DATA FOR THE TASK
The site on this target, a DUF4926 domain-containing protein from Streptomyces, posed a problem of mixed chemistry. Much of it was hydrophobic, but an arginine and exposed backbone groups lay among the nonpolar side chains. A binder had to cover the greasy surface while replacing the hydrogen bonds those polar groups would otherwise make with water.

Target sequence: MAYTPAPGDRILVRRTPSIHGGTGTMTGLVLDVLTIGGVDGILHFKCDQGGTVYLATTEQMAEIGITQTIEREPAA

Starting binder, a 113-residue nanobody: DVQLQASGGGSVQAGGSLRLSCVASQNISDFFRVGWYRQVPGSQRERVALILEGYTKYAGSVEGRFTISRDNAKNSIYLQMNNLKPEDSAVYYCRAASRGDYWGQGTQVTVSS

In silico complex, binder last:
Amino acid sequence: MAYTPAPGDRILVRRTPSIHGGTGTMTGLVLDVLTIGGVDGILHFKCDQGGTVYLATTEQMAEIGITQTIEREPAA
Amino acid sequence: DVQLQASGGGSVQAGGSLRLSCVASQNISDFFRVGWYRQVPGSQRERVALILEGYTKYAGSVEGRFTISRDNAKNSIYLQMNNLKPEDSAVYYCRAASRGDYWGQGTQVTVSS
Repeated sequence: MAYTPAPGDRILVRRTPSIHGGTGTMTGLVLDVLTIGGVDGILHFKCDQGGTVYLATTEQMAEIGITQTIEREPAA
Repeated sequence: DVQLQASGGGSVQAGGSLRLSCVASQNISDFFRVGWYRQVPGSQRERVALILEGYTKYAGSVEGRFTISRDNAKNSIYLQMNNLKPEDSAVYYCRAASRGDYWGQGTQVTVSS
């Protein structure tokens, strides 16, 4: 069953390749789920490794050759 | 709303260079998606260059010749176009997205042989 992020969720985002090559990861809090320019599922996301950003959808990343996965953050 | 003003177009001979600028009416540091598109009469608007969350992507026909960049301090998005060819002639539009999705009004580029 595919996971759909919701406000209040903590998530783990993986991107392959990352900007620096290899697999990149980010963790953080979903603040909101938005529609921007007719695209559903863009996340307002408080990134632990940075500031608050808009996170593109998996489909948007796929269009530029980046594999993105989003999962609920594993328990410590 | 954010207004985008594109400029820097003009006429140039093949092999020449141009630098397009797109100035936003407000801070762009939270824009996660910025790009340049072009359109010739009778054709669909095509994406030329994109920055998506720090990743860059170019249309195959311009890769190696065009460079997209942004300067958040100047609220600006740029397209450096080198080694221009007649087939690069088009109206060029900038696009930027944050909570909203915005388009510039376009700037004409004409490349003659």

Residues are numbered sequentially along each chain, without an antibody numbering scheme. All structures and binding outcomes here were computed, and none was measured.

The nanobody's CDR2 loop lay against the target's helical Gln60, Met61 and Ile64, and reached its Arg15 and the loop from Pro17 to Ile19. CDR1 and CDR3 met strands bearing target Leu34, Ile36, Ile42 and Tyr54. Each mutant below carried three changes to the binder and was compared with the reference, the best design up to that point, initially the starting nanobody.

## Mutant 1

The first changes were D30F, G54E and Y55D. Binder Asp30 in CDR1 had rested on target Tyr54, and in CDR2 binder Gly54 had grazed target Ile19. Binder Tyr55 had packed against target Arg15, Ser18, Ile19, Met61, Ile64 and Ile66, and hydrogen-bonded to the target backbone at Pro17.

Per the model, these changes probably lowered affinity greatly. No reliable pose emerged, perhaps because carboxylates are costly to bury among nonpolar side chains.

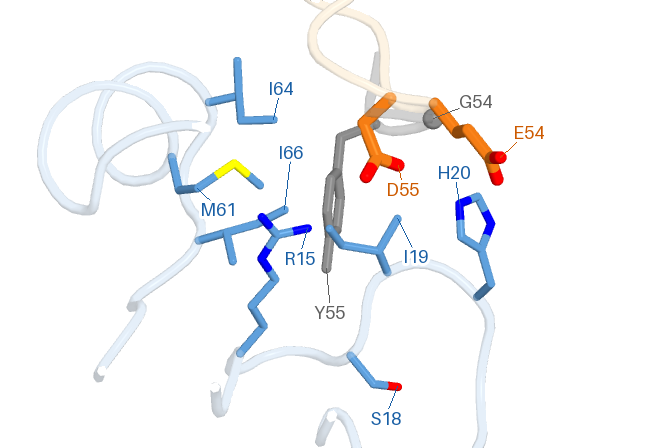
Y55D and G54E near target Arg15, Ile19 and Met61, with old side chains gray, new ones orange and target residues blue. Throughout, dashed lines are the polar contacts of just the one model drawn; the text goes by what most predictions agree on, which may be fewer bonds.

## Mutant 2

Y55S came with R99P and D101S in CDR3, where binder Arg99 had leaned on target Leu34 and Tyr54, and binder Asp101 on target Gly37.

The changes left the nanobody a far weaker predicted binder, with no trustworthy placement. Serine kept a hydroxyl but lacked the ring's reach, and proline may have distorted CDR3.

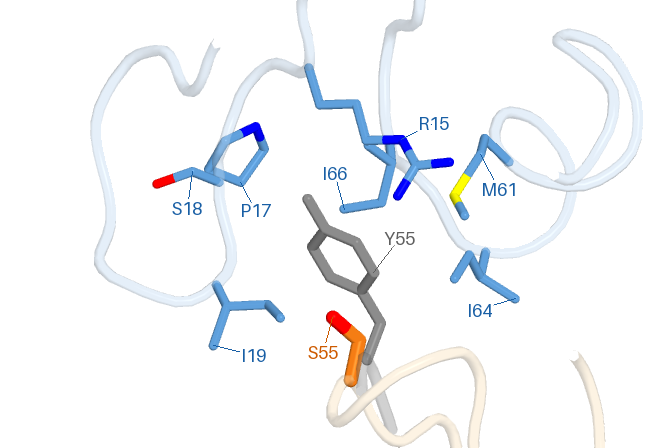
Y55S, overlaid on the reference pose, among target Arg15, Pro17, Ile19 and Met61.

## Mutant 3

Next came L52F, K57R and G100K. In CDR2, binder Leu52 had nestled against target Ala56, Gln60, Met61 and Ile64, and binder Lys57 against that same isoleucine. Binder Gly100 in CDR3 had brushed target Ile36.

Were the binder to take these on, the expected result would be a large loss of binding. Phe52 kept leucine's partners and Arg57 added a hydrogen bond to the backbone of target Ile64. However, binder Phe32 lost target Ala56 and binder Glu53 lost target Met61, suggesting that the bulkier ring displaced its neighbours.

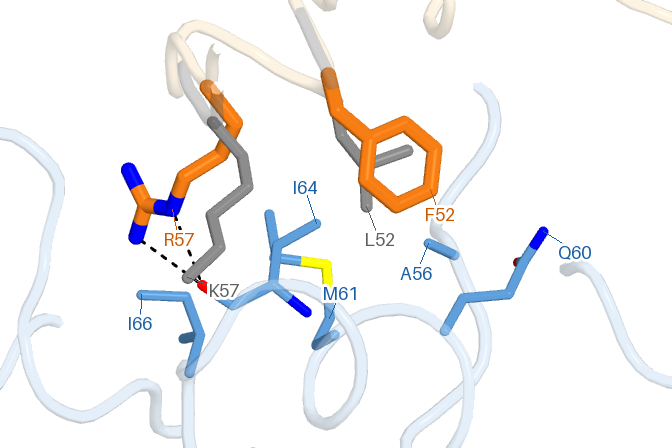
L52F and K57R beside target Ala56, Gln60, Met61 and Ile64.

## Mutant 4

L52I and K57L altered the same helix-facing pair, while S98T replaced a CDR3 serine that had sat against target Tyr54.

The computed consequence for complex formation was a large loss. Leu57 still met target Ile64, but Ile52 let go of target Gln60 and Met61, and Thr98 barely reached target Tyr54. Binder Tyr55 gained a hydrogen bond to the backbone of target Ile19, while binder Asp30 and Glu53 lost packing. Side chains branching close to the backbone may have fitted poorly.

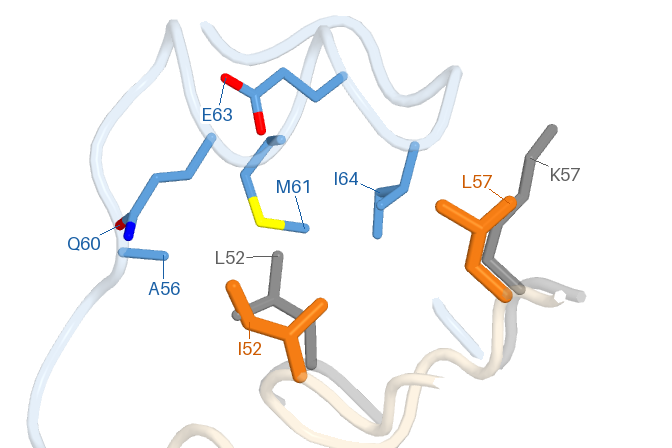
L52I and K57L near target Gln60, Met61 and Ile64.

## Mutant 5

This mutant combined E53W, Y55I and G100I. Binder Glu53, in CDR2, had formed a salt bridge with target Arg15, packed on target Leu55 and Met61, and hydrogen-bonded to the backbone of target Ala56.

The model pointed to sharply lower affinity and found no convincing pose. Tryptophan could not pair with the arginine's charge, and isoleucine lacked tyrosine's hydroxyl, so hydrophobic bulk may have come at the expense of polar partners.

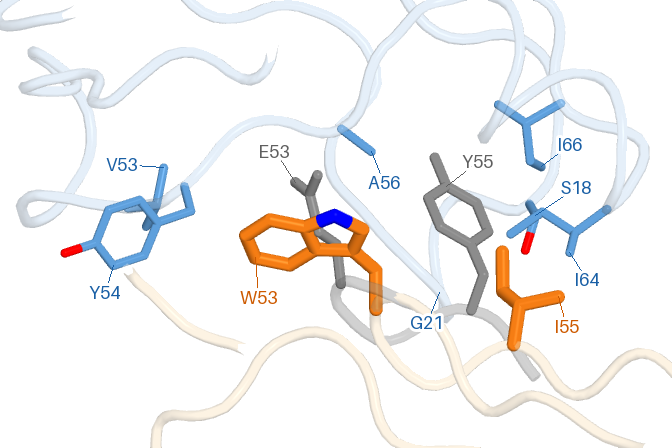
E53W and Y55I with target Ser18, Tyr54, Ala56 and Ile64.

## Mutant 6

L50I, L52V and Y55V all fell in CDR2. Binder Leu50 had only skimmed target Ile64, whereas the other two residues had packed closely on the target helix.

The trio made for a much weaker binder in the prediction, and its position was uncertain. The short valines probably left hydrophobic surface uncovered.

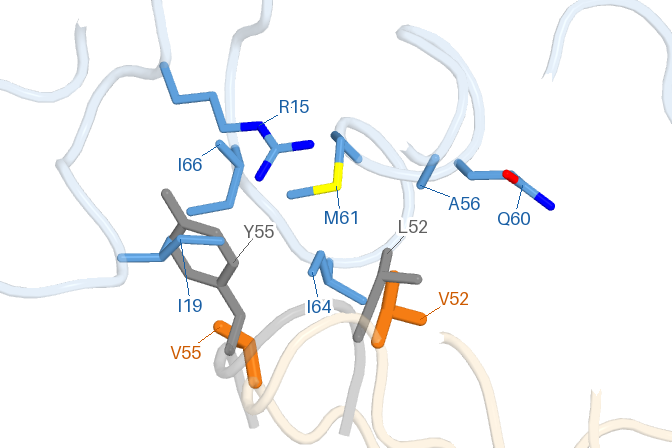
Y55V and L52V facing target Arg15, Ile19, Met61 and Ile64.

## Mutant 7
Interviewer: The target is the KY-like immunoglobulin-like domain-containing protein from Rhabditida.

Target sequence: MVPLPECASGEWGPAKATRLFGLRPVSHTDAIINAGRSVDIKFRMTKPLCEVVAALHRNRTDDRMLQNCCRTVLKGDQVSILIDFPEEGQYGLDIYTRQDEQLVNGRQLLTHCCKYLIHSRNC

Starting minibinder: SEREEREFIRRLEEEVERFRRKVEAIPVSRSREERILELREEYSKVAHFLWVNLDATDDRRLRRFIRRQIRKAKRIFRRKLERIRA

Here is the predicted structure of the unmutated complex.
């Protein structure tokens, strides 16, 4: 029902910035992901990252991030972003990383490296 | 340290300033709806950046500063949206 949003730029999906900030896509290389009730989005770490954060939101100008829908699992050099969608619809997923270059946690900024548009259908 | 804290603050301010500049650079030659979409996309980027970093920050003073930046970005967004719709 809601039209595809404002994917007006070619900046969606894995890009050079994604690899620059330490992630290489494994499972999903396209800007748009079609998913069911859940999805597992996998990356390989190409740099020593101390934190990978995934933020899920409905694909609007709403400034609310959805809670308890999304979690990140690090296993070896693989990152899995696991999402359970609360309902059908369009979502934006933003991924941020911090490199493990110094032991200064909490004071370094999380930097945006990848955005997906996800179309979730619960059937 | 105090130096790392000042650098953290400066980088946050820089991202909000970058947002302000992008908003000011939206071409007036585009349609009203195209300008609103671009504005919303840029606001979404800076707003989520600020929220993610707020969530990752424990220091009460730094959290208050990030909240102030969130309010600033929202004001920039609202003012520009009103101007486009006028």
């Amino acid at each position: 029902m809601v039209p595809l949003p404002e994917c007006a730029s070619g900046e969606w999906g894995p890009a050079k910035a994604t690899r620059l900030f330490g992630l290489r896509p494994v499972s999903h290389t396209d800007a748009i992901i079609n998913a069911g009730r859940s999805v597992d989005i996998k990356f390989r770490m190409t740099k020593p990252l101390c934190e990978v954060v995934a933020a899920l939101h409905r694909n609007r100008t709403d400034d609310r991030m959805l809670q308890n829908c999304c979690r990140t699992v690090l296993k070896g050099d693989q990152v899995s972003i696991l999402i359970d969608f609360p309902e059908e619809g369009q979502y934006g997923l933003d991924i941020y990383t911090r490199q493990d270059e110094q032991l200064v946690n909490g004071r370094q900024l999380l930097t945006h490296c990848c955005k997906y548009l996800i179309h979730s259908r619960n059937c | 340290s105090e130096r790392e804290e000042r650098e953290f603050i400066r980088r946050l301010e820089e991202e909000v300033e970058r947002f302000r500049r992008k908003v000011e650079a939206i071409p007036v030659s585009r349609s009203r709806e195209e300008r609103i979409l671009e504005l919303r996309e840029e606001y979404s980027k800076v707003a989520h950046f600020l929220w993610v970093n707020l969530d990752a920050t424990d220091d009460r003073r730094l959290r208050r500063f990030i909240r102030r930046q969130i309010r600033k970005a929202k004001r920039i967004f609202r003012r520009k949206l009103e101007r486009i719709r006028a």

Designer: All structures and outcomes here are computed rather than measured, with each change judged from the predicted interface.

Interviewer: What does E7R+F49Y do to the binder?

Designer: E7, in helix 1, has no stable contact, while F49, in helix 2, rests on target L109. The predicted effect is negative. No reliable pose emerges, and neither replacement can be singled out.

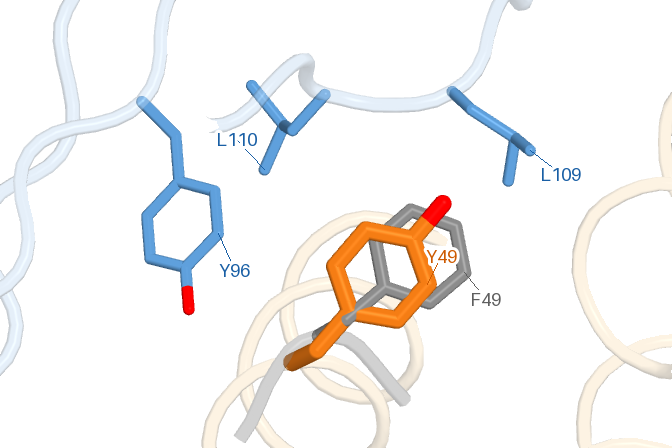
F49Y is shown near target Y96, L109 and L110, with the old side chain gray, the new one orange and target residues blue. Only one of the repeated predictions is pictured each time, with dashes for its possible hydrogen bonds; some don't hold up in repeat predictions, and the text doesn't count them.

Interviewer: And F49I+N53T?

WHAT YOU WILL DO
Out of the material above, select every line that holds the string "facing".

RESULT OF THE EXERCISE
L52I and K57L altered the same helix-facing pair, while S98T replaced a CDR3 serine that had sat against target Tyr54.
Y55V and L52V facing target Arg15, Ile19, Met61 and Ile64.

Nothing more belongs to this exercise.